We are always sell out at that relatively quickly, but there is a wait list that we hold. And on the board, you know, I help people formulate their commercial strategies. I hold their hand through deals and obviously give them all the knowledge they need to be successful investors.
If you pass on a link, we'll definitely add that in the show notes for today for you, Susie. We're recording this at the start of 2025. It's February now. Is it possible that someone who's completely brand new to commercial could have their first deal by the end of this year with the right education and support?
Absolutely. Yeah, absolutely. I obviously, I wouldn't recommend that you invest without some knowledge because like every sector, it's got its own kind of peculiarities. You need to know about commercial leases. You need to know what to invest in. need to know how to do a deal properly. But as long as you've got that kind of knowledge, then absolutely you can. And I think kind of just as a bit of a myth buster, know, commercial property doesn't need to be
Super expensive. think a lot of people think you have have millions to invest in commercial, but really you can buy commercial property for 150,000, 200,000 pounds. Obviously you go up from there, but very similar prices at the lower end to residential, especially at the moment.
Speaker 3 (31:56.11)
Susie, if anyone wants to go and kind of hunt you down online, go and watch some videos here, here's some other things that you're talking about. Where's the best place for them to head?

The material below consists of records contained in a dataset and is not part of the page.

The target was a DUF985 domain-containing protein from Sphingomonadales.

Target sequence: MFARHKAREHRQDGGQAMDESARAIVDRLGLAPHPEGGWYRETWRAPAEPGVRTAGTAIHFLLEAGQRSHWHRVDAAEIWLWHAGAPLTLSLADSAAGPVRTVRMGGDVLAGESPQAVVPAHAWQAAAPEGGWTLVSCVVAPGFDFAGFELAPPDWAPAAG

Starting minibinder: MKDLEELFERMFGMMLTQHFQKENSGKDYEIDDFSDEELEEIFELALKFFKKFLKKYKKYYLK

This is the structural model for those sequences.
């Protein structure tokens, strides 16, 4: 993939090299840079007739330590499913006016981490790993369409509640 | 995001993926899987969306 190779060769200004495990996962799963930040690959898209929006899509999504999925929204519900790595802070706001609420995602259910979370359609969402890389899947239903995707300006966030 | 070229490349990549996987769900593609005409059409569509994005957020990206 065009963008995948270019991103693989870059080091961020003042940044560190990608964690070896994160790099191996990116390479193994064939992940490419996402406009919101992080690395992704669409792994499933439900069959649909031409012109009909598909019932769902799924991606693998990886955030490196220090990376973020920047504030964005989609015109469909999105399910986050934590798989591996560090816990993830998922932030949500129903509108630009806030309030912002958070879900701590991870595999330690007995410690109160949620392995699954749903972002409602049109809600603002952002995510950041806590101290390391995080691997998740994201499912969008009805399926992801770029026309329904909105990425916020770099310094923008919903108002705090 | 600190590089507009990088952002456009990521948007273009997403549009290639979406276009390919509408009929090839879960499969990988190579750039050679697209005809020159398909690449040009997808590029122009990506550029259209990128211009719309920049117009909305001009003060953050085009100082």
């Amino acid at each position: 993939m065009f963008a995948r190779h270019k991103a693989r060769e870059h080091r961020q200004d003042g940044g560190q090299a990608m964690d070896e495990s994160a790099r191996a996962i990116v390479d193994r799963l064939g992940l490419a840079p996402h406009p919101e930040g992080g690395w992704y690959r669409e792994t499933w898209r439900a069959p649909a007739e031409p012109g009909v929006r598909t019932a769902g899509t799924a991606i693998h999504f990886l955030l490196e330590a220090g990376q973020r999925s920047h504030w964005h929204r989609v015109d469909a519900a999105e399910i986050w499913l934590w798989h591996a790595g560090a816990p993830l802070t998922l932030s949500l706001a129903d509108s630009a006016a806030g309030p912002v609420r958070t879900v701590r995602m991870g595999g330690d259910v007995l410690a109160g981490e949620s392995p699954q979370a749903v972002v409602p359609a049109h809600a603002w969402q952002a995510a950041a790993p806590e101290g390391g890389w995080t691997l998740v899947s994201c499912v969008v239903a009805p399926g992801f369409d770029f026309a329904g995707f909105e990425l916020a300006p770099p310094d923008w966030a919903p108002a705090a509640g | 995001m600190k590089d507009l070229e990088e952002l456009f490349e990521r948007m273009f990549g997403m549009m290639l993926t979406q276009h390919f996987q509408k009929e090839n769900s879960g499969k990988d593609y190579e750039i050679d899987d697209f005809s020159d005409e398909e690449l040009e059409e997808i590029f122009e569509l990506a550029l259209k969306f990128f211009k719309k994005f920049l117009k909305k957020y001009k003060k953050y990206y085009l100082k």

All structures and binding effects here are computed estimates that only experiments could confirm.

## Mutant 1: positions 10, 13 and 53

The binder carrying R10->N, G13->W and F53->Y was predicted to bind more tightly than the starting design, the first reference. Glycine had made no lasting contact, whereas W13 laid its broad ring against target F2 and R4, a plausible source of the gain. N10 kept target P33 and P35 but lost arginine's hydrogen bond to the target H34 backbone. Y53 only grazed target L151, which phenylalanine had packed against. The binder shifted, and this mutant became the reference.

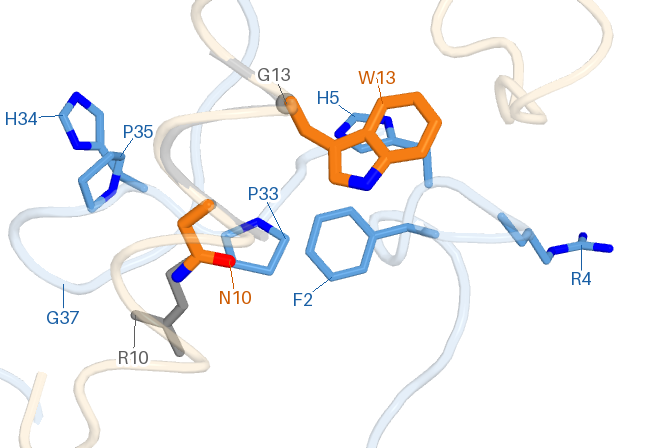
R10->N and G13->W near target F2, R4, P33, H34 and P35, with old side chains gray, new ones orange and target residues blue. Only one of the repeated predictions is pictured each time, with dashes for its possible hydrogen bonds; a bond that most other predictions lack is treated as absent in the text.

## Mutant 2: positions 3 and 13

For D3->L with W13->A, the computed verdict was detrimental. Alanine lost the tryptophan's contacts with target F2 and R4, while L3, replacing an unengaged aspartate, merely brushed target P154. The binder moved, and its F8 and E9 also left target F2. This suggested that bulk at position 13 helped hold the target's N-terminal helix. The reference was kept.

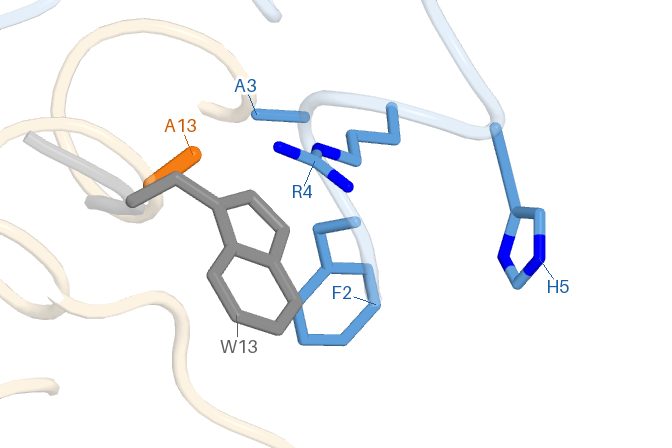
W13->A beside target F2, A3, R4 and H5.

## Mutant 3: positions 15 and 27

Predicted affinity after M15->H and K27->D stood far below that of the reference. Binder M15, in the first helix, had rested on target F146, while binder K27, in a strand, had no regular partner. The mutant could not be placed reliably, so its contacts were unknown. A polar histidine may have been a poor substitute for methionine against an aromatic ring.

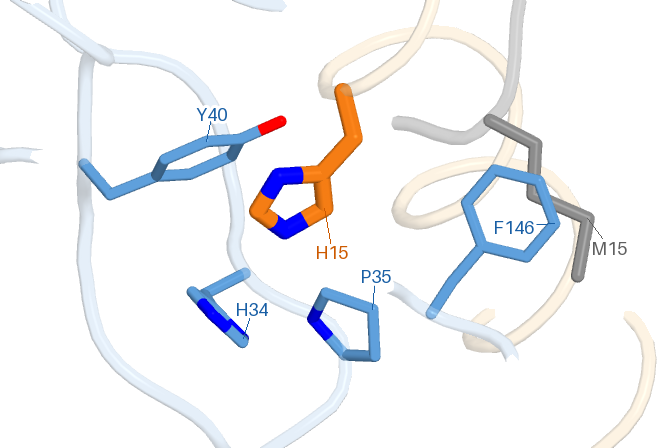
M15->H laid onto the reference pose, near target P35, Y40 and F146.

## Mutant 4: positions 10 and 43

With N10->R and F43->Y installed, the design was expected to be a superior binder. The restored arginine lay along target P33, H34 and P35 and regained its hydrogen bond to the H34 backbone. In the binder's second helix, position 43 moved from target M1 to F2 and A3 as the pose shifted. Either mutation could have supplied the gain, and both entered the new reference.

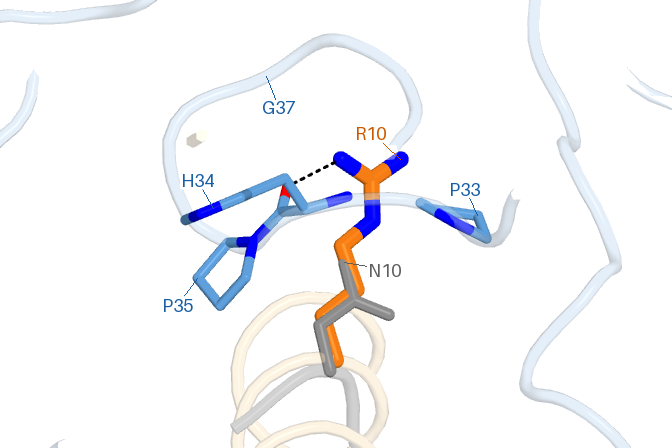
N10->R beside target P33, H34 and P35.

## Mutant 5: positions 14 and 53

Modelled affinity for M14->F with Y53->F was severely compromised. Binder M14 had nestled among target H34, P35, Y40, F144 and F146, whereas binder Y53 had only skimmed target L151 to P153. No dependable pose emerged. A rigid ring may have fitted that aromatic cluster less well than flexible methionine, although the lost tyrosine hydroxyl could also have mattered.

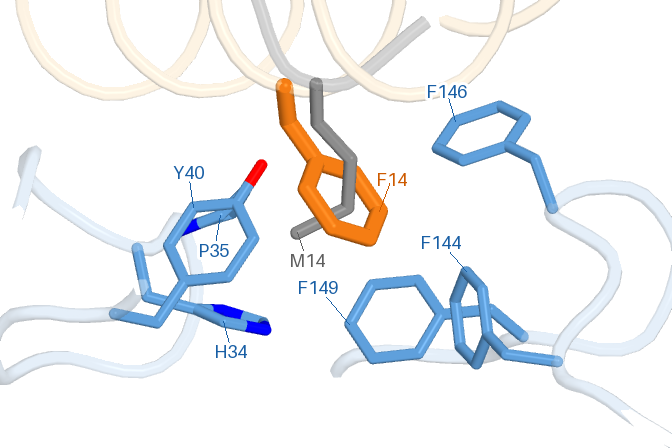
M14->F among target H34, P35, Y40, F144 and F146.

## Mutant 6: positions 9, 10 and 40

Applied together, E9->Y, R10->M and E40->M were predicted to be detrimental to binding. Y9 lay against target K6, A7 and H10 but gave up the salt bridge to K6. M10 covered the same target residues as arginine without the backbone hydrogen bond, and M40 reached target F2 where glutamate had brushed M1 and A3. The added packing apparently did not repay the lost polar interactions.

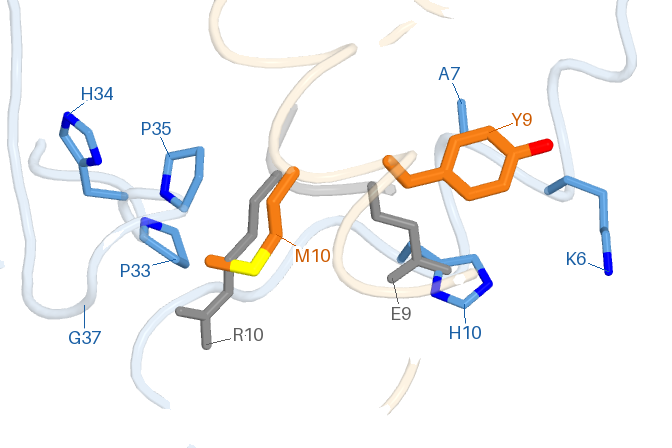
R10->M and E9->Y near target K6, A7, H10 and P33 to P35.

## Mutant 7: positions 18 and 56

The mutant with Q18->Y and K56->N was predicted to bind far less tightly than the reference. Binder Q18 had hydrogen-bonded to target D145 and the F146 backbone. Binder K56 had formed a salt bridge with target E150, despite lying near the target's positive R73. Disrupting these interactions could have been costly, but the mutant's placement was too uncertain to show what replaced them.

So if you go to my website, which is www.susiekarter.com, there I've got loads of free resources. You can sign up to my newsletter. You can find out about the training. And I also, a little plug for my podcast, if that's all right, it's called the Commercial Property Podcast, totally free commercial property advice. It's geared to SME businesses, so small investors who might want to be dipping their toe into commercial or who are already investing and just want some.
Good hints and tips on commercial property.
Excellent. All right. Well, once again, I will point people your way, Susie, in today's show notes. And as always, it's been brilliant speaking with you. Thanks so much for sharing with us.
Thanks for having me.
Speaker 3 (32:47.286)
Okay, always wonderful speaking with Susie. And before we dive in some of the points that were brought up there, Kevin, I'd like to actually say a big congratulations and thank you to one of our members. It's Lorna who got in touch with us last week actually. And we always say, Kevin, we know that we have a process that if you follow it step by step, small steps each month.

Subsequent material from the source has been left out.